On March 2, all team personnel were dismissed from duties. José María López was freed from his contract with the team the day before the factory shut down. His manager, Felipe McGough, blamed Anderson for the downfall of the team and stated that Anderson had "deceived the FIA". The FIA published an updated 2010 entry list on March 3 which did not include US F1, and included an addendum that the team "have indicated that they will not be in a position to participate in 2010". The same day, Anderson spoke to Autosport, explaining why US F1 would not be on the grid for the 2010 season. On April 1, the Charlotte Business Journal reported that the team had closed permanently, citing "serious economic and funding challenges."

It was also revealed that the team had bought two trailers for the transportation and support of their Formula One cars from Brawn GP. As the team failed to make it to the grid, the UK High Court put them for sale on eBay to pay off one of the team's creditors.

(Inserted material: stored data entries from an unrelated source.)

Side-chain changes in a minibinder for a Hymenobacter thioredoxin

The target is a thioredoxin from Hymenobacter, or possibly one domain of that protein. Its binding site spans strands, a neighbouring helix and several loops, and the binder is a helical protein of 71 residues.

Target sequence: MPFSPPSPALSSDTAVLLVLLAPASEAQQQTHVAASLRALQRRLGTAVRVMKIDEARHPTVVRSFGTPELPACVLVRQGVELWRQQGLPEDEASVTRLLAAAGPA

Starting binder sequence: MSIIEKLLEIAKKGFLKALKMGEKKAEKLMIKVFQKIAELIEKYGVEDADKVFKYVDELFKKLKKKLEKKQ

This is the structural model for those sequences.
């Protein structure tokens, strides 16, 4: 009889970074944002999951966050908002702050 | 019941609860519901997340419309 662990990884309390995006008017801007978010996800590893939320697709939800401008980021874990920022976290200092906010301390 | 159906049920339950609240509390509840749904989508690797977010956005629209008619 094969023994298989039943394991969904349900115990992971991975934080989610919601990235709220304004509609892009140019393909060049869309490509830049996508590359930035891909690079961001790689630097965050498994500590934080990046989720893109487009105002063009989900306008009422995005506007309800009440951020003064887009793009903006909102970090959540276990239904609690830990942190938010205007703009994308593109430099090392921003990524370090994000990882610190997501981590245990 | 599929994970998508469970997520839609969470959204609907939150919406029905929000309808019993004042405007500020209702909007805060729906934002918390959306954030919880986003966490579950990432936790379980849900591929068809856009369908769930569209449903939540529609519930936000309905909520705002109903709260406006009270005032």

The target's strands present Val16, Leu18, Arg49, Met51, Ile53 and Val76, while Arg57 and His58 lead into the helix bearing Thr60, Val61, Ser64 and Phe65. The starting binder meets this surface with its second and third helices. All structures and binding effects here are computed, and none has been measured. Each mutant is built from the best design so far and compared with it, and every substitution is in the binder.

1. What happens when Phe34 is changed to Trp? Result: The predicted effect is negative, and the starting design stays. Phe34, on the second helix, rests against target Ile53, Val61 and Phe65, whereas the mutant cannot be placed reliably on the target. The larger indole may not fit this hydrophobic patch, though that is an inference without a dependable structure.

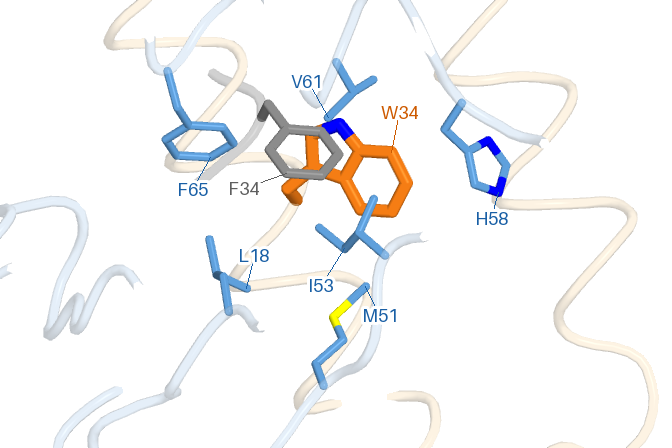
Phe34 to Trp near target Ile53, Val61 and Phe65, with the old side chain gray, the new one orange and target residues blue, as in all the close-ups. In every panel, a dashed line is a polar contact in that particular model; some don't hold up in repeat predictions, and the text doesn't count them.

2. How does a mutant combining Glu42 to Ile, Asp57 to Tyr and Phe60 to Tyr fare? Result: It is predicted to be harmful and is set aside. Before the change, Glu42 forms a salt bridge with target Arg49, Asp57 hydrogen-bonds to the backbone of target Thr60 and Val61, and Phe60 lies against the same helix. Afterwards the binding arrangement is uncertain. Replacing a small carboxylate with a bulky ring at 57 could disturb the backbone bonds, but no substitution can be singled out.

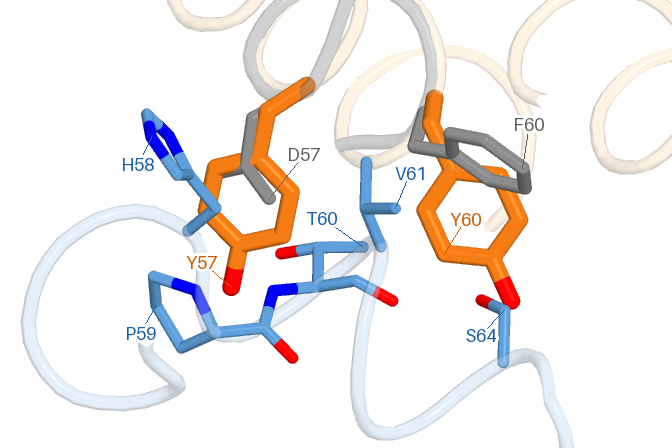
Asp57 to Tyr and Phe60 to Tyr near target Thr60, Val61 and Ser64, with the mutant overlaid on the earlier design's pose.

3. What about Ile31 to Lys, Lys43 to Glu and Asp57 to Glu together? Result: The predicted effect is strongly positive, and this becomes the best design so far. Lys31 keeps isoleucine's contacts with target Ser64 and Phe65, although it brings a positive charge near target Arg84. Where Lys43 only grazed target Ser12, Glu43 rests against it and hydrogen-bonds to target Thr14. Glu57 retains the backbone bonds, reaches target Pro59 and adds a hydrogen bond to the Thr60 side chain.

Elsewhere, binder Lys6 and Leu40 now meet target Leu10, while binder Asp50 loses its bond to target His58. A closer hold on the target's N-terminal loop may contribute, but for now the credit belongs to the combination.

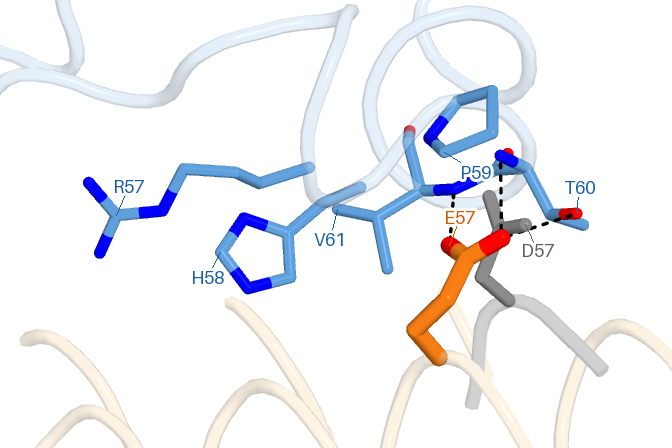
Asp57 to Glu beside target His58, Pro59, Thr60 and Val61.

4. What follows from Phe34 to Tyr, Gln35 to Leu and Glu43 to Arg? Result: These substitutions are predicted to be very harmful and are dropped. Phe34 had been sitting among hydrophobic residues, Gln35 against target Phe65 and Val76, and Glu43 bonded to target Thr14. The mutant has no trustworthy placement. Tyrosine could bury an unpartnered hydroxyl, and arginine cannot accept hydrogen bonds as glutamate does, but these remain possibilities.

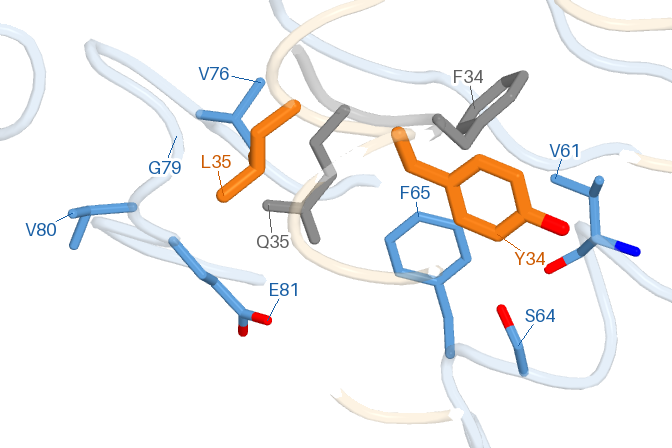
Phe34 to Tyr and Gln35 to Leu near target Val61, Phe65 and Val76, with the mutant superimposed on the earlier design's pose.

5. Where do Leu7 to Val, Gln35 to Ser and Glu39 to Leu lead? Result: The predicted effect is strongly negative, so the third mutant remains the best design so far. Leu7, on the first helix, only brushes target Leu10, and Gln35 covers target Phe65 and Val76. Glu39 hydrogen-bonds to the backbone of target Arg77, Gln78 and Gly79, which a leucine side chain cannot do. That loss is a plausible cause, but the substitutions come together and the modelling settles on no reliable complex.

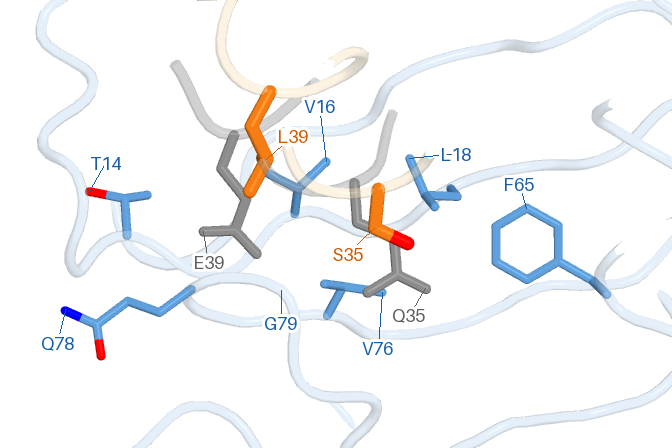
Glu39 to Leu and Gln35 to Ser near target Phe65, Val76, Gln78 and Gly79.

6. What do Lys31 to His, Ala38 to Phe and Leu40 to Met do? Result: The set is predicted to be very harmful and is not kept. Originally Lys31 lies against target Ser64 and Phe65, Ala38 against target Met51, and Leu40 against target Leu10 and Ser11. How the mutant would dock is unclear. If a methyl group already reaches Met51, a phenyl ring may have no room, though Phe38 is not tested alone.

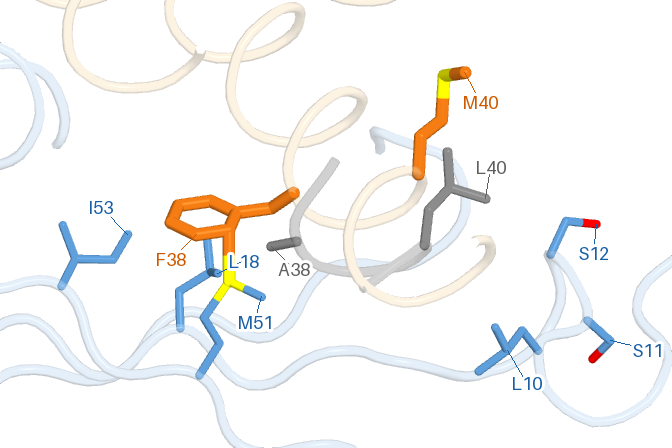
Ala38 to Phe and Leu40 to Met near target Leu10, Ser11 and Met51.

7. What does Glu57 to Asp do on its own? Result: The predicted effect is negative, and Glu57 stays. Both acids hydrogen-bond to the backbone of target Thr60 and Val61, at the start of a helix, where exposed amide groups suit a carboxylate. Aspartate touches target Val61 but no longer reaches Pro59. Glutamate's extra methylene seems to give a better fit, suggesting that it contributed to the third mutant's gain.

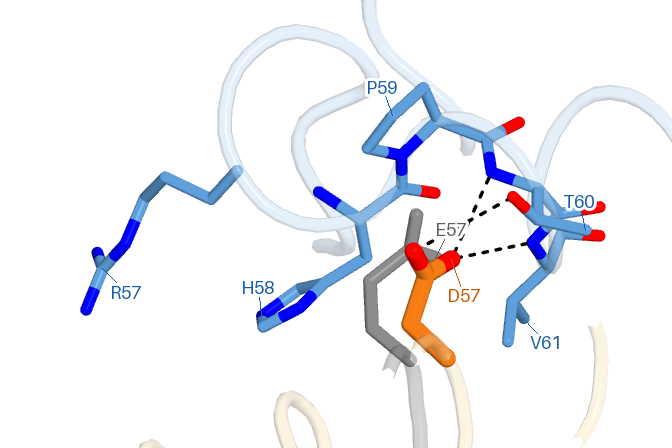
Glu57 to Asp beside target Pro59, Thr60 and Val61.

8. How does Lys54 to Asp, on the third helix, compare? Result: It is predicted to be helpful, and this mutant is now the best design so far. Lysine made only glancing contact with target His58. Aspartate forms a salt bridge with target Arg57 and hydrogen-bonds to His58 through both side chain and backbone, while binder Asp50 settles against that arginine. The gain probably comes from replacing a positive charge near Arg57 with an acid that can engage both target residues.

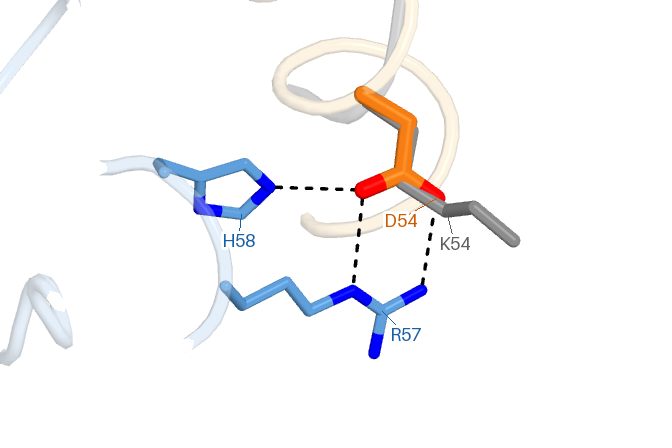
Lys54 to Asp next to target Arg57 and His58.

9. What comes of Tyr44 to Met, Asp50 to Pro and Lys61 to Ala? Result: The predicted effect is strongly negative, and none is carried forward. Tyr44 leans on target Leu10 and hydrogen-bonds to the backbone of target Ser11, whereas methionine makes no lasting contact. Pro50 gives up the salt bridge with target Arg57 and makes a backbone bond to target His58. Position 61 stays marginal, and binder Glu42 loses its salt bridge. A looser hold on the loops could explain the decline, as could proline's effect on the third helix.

On June 24, the FIA World Motor Sport Council conducted a disciplinary hearing into US F1's failure to compete in the 2010 season. The team was fined €309,000 plus the costs of the hearing and banned from competing in any FIA-sanctioned championship.

==Attempted rebirth as Cypher Group==
In early 2010, plans emerged for a prospective American team known as Cypher, which was later confirmed to be formed from the remains of US F1. The re-imagining of the team was not associated with either Ken Anderson or Peter Windsor.
The Cypher Group later withdrew their bid to join F1 for the 2011 season.